Copy all the lines of the data that include the word "this".

╔══

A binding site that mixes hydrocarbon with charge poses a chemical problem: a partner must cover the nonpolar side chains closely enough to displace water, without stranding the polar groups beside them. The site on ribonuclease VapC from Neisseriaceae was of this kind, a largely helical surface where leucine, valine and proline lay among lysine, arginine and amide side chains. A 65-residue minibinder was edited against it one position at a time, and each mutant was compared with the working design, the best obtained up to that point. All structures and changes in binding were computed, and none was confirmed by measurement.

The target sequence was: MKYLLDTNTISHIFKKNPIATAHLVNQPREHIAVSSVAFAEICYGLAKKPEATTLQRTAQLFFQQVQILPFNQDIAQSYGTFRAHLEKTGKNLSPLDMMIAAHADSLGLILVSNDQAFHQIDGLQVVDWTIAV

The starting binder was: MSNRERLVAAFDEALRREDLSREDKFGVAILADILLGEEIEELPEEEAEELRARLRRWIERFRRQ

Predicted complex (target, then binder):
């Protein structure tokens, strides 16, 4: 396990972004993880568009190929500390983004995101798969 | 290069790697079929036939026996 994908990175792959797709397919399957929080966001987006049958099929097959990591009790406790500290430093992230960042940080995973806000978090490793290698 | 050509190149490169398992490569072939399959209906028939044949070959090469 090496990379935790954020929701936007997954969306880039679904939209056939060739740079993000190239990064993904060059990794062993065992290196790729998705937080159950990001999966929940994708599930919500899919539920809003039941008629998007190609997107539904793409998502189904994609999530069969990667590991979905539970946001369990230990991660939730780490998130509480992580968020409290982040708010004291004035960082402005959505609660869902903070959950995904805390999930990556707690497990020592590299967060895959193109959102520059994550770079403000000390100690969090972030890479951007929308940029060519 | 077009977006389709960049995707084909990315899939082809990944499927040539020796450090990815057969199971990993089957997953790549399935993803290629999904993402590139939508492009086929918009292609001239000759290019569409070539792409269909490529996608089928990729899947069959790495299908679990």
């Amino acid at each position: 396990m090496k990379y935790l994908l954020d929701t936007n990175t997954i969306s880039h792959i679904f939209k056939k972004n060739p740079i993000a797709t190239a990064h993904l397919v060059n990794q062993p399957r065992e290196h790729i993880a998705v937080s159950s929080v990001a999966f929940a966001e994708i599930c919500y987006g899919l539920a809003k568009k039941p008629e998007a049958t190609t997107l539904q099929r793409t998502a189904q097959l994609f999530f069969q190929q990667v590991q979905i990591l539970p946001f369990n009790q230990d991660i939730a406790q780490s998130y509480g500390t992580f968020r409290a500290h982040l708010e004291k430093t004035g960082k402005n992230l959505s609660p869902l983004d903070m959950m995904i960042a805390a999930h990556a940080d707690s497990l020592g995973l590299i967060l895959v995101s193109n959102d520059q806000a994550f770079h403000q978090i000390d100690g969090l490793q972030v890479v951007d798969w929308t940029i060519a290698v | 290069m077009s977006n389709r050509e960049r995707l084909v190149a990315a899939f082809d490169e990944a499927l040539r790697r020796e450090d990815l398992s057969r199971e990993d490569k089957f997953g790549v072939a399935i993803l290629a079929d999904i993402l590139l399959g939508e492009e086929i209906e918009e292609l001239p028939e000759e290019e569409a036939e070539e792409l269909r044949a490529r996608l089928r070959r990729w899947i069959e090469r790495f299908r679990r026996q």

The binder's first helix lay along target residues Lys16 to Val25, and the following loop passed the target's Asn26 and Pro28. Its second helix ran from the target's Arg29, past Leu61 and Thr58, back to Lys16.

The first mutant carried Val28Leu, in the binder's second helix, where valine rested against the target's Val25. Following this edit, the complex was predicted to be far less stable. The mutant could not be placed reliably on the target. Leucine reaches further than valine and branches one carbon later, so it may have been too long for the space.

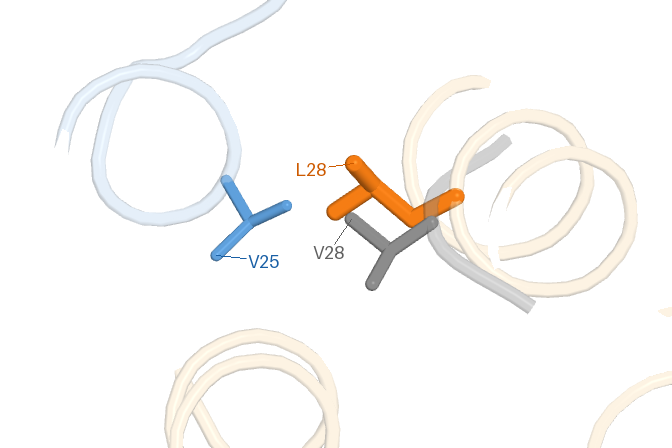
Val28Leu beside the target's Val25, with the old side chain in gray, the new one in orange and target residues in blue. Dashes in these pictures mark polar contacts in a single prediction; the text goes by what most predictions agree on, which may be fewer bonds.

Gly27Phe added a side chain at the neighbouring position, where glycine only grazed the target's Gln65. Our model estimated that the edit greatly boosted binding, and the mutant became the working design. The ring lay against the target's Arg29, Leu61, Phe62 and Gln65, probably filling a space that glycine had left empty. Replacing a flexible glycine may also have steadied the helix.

╚══

#### Answer below
A binding site that mixes hydrocarbon with charge poses a chemical problem: a partner must cover the nonpolar side chains closely enough to displace water, without stranding the polar groups beside them. The site on ribonuclease VapC from Neisseriaceae was of this kind, a largely helical surface where leucine, valine and proline lay among lysine, arginine and amide side chains. A 65-residue minibinder was edited against it one position at a time, and each mutant was compared with the working design, the best obtained up to that point. All structures and changes in binding were computed, and none was confirmed by measurement.
The first mutant carried Val28Leu, in the binder's second helix, where valine rested against the target's Val25. Following this edit, the complex was predicted to be far less stable. The mutant could not be placed reliably on the target. Leucine reaches further than valine and branches one carbon later, so it may have been too long for the space.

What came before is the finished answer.